Ну тут все засмеялись, кроме Рода, Я его по плечу хлопнул, говорю:
— Что брат, получил? Сам небось не торопишься жениться?
Он рассердился.
— Не тороплюсь! Настоящий мужчина свободным должен быть, — отвечает. — Нечего с одной связываться. Никто у тебя на ногах не виснет. Сегодня здесь, завтра там. Сегодня одна подружка, завтра другая…
— Ну и будешь всегда одиноким, — перебивает Мари, Как волк!
— Почему одиноким, а друзья? Вот нас трое — счастливчики с улицы Мальшанс. Нас ничто не разъединит. Мы друг за друга всегда горой. Верно, ребята? — спрашивает Род.
— Верно! — говорю. — Мы и тебя, Мари, всегда выручим ради Юла.
— Мужская дружба! Это здорово! — кричит Юл. Я тебя, Мари, люблю, и Ниса, и Рода. Всех одинаково. Вы мне самые дорогие! — И Юл взял гитару и запел:
Есть на свете золотые города…
Мы все замолчали. Зря тот импресарио сказал, что у Юла голос скрипучий. Неправда это. Тихий — да. Зато приятный. А припев мы все вместе пели:
А мы ребята смелые, свой не упустим шанс!
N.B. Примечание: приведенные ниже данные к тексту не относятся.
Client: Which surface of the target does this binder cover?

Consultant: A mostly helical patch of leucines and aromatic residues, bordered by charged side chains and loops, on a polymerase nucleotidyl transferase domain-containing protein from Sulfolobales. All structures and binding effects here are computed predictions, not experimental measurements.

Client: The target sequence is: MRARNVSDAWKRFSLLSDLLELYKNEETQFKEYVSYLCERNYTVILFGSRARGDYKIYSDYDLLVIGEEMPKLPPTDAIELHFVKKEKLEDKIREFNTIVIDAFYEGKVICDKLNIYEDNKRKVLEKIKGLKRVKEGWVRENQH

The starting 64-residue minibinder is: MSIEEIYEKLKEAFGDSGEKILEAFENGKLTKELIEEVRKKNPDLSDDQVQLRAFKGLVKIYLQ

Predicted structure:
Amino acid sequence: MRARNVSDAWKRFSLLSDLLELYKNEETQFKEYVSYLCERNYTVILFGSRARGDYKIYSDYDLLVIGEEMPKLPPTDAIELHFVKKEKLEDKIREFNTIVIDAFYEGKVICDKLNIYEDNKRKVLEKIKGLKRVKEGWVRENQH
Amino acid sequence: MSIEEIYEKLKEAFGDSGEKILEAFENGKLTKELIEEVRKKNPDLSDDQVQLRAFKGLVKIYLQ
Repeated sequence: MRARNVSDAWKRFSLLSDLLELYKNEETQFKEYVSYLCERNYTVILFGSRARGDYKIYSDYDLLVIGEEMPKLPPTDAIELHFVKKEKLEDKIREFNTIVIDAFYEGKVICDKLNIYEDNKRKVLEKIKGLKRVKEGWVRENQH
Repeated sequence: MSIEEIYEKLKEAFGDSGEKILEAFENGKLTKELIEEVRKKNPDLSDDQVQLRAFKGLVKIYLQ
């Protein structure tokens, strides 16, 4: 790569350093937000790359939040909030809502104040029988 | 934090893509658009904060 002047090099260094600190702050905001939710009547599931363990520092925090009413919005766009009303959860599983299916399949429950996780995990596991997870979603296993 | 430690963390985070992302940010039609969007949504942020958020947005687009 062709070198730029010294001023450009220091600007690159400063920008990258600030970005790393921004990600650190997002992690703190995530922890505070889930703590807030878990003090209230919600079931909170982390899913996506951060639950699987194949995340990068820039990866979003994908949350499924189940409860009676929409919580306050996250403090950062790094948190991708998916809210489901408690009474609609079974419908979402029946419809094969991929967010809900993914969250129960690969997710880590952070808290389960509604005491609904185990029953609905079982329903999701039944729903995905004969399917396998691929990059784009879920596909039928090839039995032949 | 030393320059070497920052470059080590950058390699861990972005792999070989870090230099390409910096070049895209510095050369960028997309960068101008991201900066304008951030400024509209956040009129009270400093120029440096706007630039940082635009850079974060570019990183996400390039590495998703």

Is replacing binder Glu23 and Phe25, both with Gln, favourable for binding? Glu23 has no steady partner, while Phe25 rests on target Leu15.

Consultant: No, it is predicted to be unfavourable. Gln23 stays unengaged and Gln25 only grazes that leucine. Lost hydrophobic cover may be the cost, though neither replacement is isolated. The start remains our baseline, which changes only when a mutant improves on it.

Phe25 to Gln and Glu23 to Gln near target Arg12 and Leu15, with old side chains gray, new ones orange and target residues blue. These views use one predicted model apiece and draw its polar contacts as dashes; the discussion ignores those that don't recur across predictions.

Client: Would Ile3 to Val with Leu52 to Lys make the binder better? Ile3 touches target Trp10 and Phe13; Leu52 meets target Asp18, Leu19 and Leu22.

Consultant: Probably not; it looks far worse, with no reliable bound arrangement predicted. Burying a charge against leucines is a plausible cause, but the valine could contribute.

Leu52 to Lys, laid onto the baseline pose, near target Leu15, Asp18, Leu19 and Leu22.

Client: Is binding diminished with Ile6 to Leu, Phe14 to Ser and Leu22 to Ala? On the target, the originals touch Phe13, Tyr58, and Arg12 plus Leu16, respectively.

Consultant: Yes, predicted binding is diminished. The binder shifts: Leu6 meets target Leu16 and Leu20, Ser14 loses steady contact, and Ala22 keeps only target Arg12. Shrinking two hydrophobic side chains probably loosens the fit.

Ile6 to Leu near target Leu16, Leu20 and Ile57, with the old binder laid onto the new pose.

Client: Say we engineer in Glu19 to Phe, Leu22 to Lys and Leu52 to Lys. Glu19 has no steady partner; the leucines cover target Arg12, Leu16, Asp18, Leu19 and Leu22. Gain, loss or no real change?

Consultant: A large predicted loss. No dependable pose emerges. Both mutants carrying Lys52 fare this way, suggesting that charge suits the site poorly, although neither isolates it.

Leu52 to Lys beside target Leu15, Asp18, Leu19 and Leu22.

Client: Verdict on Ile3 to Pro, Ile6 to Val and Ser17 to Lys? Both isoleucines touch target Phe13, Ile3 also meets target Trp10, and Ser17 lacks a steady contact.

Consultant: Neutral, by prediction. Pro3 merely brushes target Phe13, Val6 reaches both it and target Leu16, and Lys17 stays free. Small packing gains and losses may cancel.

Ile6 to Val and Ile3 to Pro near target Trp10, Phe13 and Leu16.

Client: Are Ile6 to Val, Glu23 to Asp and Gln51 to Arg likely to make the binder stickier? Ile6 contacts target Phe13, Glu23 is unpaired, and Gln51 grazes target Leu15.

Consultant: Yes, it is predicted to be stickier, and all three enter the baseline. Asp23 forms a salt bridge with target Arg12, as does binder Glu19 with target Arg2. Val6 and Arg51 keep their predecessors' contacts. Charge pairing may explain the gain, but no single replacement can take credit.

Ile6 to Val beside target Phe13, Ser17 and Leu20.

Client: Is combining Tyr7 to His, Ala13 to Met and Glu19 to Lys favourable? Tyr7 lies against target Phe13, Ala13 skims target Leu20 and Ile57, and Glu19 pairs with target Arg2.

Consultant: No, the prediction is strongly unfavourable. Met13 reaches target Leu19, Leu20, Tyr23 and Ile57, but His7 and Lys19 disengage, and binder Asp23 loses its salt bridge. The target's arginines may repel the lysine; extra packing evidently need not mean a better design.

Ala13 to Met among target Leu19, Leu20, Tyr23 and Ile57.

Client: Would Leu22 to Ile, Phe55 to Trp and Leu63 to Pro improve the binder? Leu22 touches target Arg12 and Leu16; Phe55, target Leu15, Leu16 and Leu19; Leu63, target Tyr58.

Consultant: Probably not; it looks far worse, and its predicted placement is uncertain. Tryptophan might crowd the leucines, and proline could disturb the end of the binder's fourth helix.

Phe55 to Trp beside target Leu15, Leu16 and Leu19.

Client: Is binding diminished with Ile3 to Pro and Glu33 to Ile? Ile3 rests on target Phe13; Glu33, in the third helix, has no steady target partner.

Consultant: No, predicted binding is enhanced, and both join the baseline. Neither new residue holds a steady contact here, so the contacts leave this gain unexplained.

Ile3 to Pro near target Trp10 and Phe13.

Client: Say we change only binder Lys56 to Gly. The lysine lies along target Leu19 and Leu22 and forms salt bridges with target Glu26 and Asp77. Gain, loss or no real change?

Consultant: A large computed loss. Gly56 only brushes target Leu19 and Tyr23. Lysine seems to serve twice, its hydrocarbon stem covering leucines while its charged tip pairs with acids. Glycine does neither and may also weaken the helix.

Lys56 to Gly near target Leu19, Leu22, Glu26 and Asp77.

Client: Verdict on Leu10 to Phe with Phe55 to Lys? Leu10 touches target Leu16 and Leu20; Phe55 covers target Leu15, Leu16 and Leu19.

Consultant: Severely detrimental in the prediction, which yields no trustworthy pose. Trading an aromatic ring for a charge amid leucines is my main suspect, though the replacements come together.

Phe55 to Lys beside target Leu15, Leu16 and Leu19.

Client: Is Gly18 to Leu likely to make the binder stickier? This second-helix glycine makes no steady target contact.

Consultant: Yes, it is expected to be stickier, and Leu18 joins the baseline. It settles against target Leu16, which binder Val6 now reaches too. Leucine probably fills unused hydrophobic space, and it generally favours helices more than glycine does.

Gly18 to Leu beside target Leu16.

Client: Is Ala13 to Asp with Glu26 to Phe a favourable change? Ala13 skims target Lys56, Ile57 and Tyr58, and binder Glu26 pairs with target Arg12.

Счастливчики, счастливчики мы с улицы Мальшанс!..
Мари прижалась к Юлу, за шею рукой обняла. Хорошая она всё-таки девчонка, Мари. А жизнь у неё незавидная. Крутится день-деньской в прокуренном кафе. Тому подай, этот недоволен. Ей бы в кино сниматься с её фигурой да косой. А всё же вот мне нужна только Ориель. И видел-то я её два раза. И некрасивая: рот как у лягушонка, глазищи как блюдца, ростом крошка.
А вот не могу её забыть! Жду, когда приедет. Так что, друг Род, не так всё это просто.
Словом, посидели мы хорошо. Потом ещё в кино сходили. Род всё-таки сумел нас затащить. Правда, в лучшее кино, на Главной улице, — там билеты по пять монет стоят, но Юл раскошелился. Ещё мороженое купил.
Новая картина, про бандитов, конечно, — ну на какую ещё Род мог повести! Называется «Ты будешь одна в твоём гробу». Стрельба, прямо уши заболели. Юлу хорошо — он с Мари, целуется. Люси вообще, по-моему, проспала весь сеанс. Род только что на экран не бросается. А я сидел скучал. Ну в общем-то ничего, хорошо провели вечер. Поблагодарили Мари, Юла тоже.
А через два дня состоялся мой первый бой.
Проходил он во Дворце спорта. Не в Большом зале, конечно, В другом. Есть там маленький зал. В нём первенство юниоров и проводили. Но всё же народу человек четыреста набилось, Род и Юл, конечно, тоже пришли. Я их провёл, в первый ряд пристроил. Даром, что ли, во дворце работаю!
Удивительное дело — я совсем не волновался. Папа Баллери говорит, что это редчайшее качество. Что он ещё такого не видел, чтоб перед первым официальным боем новичок был так спокоен.
Сам папа Баллери здорово волновался. Вывел меня, перчатки надел.
Противник ничего, крепкий парень — выше меня на голову. Из клуба АФК. Поздоровались, представили нас. Гонг. И начался мой первый бой.